Noch in der römischen Antike glaubte jedermann fest daran, dass Homers Werke historische Ereignisse schilderten. Kaiser führten ihr Geschlecht auf Aeneas zurück, der die überlebenden Troianer nach Italien geführt haben soll. Ihren Traum, das Reichszentrum zurück in ihre "Heimat" zu verlegen, verwirklichte erst Konstantin der Große (306–337 nach Christus); dass er dabei Byzanz am Bosporus und nicht das römische Ilion an den Dardanellen wählte, hatte logistische Gründe. Selbst Ritter des 4. Kreuzzuges (1202–1204 nach Christus) zur Eroberung Konstantinopels verstanden ihr Unternehmen als Rache für Troia.

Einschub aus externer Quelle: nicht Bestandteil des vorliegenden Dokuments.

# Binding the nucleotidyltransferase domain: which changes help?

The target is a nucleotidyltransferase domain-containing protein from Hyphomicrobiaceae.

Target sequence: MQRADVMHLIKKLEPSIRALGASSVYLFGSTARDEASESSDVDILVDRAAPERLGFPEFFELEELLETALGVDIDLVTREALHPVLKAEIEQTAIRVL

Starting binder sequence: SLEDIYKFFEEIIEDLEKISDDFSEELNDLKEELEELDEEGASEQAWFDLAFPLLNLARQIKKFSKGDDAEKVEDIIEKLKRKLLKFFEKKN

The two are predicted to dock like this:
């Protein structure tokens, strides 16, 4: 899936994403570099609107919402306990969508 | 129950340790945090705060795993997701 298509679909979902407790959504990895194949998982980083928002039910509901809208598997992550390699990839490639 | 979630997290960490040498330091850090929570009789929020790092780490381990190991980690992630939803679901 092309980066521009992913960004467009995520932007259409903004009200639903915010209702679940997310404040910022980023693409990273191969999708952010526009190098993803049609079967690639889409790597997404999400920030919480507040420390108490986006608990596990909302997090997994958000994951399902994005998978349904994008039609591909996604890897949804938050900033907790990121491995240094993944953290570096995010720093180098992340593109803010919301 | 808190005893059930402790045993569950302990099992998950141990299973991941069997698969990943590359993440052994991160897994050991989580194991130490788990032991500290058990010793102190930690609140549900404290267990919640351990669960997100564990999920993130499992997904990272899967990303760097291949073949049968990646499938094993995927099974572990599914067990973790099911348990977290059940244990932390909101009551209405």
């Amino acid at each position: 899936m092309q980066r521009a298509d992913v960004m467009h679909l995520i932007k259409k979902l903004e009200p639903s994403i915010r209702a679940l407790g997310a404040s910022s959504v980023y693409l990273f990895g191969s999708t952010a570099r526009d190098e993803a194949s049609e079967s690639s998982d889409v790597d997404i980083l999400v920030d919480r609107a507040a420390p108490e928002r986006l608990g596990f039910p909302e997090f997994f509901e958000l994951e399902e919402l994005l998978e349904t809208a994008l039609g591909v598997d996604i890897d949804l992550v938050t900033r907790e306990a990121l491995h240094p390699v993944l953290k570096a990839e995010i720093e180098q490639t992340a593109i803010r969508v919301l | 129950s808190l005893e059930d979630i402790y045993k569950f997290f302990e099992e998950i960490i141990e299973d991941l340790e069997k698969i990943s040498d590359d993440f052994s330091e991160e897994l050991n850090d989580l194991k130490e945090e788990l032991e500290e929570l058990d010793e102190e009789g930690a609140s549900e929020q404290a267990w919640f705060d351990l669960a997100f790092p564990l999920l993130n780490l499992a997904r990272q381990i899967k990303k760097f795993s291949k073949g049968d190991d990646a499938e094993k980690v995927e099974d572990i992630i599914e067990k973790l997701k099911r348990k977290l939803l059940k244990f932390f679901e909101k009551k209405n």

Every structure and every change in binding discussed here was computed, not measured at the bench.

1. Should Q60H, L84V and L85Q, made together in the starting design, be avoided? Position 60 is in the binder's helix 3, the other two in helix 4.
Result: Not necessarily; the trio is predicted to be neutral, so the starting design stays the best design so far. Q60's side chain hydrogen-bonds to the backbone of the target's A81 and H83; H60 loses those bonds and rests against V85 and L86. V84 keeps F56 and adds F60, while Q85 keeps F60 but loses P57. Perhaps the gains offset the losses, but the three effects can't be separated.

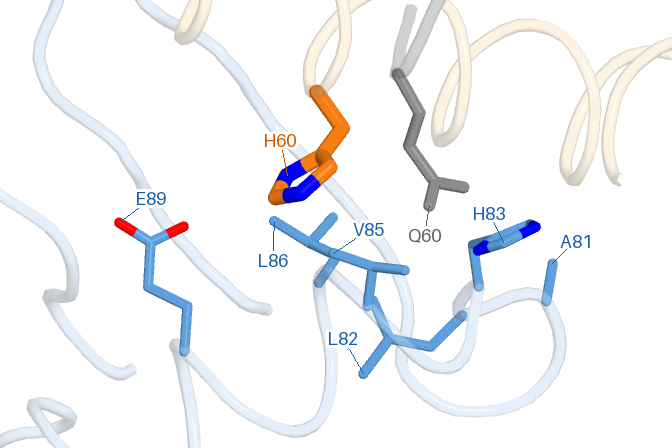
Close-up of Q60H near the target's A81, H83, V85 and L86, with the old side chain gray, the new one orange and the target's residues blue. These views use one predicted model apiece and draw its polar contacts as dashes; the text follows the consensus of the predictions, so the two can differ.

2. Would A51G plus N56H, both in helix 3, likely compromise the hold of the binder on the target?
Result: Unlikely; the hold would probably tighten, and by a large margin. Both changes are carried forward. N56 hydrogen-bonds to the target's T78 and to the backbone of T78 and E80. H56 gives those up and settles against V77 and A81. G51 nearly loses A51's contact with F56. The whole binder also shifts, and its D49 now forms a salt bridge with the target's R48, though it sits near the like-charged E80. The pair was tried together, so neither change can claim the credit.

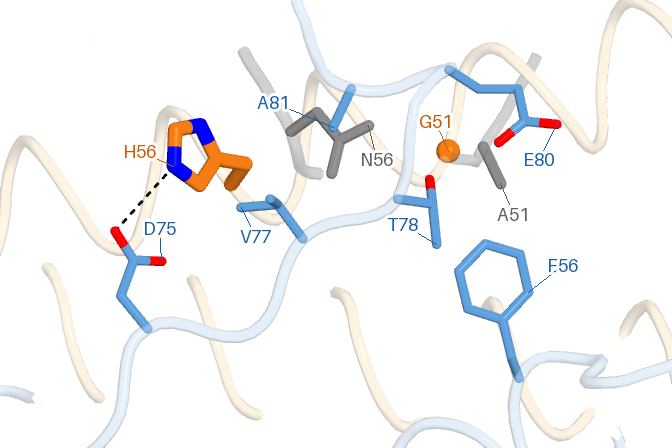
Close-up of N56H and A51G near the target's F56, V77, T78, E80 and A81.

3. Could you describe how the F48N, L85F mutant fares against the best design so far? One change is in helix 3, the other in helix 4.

Mit der Aufklärung im 18. Jahrhundert verlor sich die Gewissheit geschichtlicher Realität, und die Ilias wurde in das Reich der Mythen verbannt. Erst 1863 nahmen der Engländer Frank Calvert (1828–1908) und 1870 der Großkaufmann Heinrich Schliemann (1822–1890) die Epen Homers wieder beim Wort und suchten nach dem vergangenen Herrschersitz. Der Deutsche war der Erfolgreichere. Finanziell besser gestellt und von enormer Energie brachte er Ruinen einer versunkenen Stadt wieder ans Licht und hob – seines Erachtens – den Goldschatz des Priamos.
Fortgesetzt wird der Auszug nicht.